Data extracted from a collection »
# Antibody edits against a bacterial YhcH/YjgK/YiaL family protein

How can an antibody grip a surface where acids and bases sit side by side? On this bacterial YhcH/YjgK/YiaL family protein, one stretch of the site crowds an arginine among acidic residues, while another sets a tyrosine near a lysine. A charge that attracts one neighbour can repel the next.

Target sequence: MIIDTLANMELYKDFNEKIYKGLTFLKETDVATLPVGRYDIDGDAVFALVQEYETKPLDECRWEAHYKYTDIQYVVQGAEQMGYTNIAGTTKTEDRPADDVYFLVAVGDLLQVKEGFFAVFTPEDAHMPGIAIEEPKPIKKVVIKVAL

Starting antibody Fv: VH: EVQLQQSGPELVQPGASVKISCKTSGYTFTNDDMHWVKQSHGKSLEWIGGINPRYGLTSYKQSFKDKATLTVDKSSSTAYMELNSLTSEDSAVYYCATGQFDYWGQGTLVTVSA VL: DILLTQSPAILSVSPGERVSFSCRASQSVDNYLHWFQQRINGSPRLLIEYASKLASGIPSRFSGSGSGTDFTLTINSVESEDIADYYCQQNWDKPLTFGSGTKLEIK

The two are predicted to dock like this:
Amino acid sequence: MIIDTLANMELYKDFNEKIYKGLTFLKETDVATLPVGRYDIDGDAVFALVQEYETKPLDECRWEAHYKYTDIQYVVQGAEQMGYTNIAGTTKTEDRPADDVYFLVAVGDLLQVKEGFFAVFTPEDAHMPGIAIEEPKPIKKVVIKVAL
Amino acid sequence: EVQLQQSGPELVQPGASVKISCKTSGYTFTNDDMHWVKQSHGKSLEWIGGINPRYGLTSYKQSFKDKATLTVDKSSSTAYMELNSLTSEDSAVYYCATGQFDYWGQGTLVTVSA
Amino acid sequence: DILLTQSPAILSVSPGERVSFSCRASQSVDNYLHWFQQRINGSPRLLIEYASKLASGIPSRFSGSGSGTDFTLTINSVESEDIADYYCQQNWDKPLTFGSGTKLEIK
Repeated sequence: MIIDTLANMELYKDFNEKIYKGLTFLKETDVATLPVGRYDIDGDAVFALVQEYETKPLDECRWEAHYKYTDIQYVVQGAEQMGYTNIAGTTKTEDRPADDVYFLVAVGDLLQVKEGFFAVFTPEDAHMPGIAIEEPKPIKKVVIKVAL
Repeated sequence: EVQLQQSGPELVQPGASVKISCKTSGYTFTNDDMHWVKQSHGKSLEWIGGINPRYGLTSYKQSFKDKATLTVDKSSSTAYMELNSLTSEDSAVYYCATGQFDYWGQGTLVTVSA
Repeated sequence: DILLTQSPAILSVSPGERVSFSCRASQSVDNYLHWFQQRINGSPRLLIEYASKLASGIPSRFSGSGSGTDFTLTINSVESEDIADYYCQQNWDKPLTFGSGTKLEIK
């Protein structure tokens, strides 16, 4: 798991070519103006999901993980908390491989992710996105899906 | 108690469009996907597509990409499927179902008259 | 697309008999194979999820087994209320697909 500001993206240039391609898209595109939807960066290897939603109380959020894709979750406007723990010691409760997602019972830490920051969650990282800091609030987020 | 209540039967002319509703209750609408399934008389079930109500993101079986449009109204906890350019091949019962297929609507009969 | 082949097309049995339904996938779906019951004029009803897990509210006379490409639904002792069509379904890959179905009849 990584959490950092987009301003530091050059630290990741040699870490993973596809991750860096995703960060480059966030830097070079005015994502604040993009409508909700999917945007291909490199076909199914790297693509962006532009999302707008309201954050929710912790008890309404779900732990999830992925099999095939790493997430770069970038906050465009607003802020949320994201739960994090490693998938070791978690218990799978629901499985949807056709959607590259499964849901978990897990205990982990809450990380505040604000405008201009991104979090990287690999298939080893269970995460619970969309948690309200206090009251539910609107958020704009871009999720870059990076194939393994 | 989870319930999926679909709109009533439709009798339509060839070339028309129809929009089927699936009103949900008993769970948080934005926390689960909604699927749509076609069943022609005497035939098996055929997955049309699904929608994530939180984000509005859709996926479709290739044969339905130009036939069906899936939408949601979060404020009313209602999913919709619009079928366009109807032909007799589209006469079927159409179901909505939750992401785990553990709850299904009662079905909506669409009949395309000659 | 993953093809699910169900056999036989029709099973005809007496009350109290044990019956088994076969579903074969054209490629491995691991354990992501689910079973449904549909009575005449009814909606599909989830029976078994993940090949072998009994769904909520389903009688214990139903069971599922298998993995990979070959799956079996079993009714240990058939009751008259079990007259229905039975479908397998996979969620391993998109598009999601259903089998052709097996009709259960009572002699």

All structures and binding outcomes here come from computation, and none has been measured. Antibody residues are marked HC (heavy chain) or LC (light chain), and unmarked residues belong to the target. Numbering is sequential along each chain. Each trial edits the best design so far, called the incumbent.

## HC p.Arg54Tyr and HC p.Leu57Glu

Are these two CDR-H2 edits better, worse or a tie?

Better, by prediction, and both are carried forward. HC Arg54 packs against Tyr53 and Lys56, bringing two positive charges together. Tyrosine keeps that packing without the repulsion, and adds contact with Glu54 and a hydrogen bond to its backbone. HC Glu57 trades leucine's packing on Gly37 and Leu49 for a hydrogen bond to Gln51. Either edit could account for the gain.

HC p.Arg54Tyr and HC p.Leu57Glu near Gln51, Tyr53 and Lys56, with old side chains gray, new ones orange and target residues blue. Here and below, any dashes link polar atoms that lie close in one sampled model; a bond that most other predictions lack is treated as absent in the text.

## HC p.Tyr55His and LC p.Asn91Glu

TASK TO COMPLETE » Each record is to be reproduced exactly as it appears.

THE COMPLETED TASK »
# Antibody edits against a bacterial YhcH/YjgK/YiaL family protein

How can an antibody grip a surface where acids and bases sit side by side? On this bacterial YhcH/YjgK/YiaL family protein, one stretch of the site crowds an arginine among acidic residues, while another sets a tyrosine near a lysine. A charge that attracts one neighbour can repel the next.

Target sequence: MIIDTLANMELYKDFNEKIYKGLTFLKETDVATLPVGRYDIDGDAVFALVQEYETKPLDECRWEAHYKYTDIQYVVQGAEQMGYTNIAGTTKTEDRPADDVYFLVAVGDLLQVKEGFFAVFTPEDAHMPGIAIEEPKPIKKVVIKVAL

Starting antibody Fv: VH: EVQLQQSGPELVQPGASVKISCKTSGYTFTNDDMHWVKQSHGKSLEWIGGINPRYGLTSYKQSFKDKATLTVDKSSSTAYMELNSLTSEDSAVYYCATGQFDYWGQGTLVTVSA VL: DILLTQSPAILSVSPGERVSFSCRASQSVDNYLHWFQQRINGSPRLLIEYASKLASGIPSRFSGSGSGTDFTLTINSVESEDIADYYCQQNWDKPLTFGSGTKLEIK

The two are predicted to dock like this:
Amino acid sequence: MIIDTLANMELYKDFNEKIYKGLTFLKETDVATLPVGRYDIDGDAVFALVQEYETKPLDECRWEAHYKYTDIQYVVQGAEQMGYTNIAGTTKTEDRPADDVYFLVAVGDLLQVKEGFFAVFTPEDAHMPGIAIEEPKPIKKVVIKVAL
Amino acid sequence: EVQLQQSGPELVQPGASVKISCKTSGYTFTNDDMHWVKQSHGKSLEWIGGINPRYGLTSYKQSFKDKATLTVDKSSSTAYMELNSLTSEDSAVYYCATGQFDYWGQGTLVTVSA
Amino acid sequence: DILLTQSPAILSVSPGERVSFSCRASQSVDNYLHWFQQRINGSPRLLIEYASKLASGIPSRFSGSGSGTDFTLTINSVESEDIADYYCQQNWDKPLTFGSGTKLEIK
Repeated sequence: MIIDTLANMELYKDFNEKIYKGLTFLKETDVATLPVGRYDIDGDAVFALVQEYETKPLDECRWEAHYKYTDIQYVVQGAEQMGYTNIAGTTKTEDRPADDVYFLVAVGDLLQVKEGFFAVFTPEDAHMPGIAIEEPKPIKKVVIKVAL
Repeated sequence: EVQLQQSGPELVQPGASVKISCKTSGYTFTNDDMHWVKQSHGKSLEWIGGINPRYGLTSYKQSFKDKATLTVDKSSSTAYMELNSLTSEDSAVYYCATGQFDYWGQGTLVTVSA
Repeated sequence: DILLTQSPAILSVSPGERVSFSCRASQSVDNYLHWFQQRINGSPRLLIEYASKLASGIPSRFSGSGSGTDFTLTINSVESEDIADYYCQQNWDKPLTFGSGTKLEIK
């Protein structure tokens, strides 16, 4: 798991070519103006999901993980908390491989992710996105899906 | 108690469009996907597509990409499927179902008259 | 697309008999194979999820087994209320697909 500001993206240039391609898209595109939807960066290897939603109380959020894709979750406007723990010691409760997602019972830490920051969650990282800091609030987020 | 209540039967002319509703209750609408399934008389079930109500993101079986449009109204906890350019091949019962297929609507009969 | 082949097309049995339904996938779906019951004029009803897990509210006379490409639904002792069509379904890959179905009849 990584959490950092987009301003530091050059630290990741040699870490993973596809991750860096995703960060480059966030830097070079005015994502604040993009409508909700999917945007291909490199076909199914790297693509962006532009999302707008309201954050929710912790008890309404779900732990999830992925099999095939790493997430770069970038906050465009607003802020949320994201739960994090490693998938070791978690218990799978629901499985949807056709959607590259499964849901978990897990205990982990809450990380505040604000405008201009991104979090990287690999298939080893269970995460619970969309948690309200206090009251539910609107958020704009871009999720870059990076194939393994 | 989870319930999926679909709109009533439709009798339509060839070339028309129809929009089927699936009103949900008993769970948080934005926390689960909604699927749509076609069943022609005497035939098996055929997955049309699904929608994530939180984000509005859709996926479709290739044969339905130009036939069906899936939408949601979060404020009313209602999913919709619009079928366009109807032909007799589209006469079927159409179901909505939750992401785990553990709850299904009662079905909506669409009949395309000659 | 993953093809699910169900056999036989029709099973005809007496009350109290044990019956088994076969579903074969054209490629491995691991354990992501689910079973449904549909009575005449009814909606599909989830029976078994993940090949072998009994769904909520389903009688214990139903069971599922298998993995990979070959799956079996079993009714240990058939009751008259079990007259229905039975479908397998996979969620391993998109598009999601259903089998052709097996009709259960009572002699």

All structures and binding outcomes here come from computation, and none has been measured. Antibody residues are marked HC (heavy chain) or LC (light chain), and unmarked residues belong to the target. Numbering is sequential along each chain. Each trial edits the best design so far, called the incumbent.

## HC p.Arg54Tyr and HC p.Leu57Glu

Are these two CDR-H2 edits better, worse or a tie?

Better, by prediction, and both are carried forward. HC Arg54 packs against Tyr53 and Lys56, bringing two positive charges together. Tyrosine keeps that packing without the repulsion, and adds contact with Glu54 and a hydrogen bond to its backbone. HC Glu57 trades leucine's packing on Gly37 and Leu49 for a hydrogen bond to Gln51. Either edit could account for the gain.

HC p.Arg54Tyr and HC p.Leu57Glu near Gln51, Tyr53 and Lys56, with old side chains gray, new ones orange and target residues blue. Here and below, any dashes link polar atoms that lie close in one sampled model; a bond that most other predictions lack is treated as absent in the text.

## HC p.Tyr55His and LC p.Asn91Glu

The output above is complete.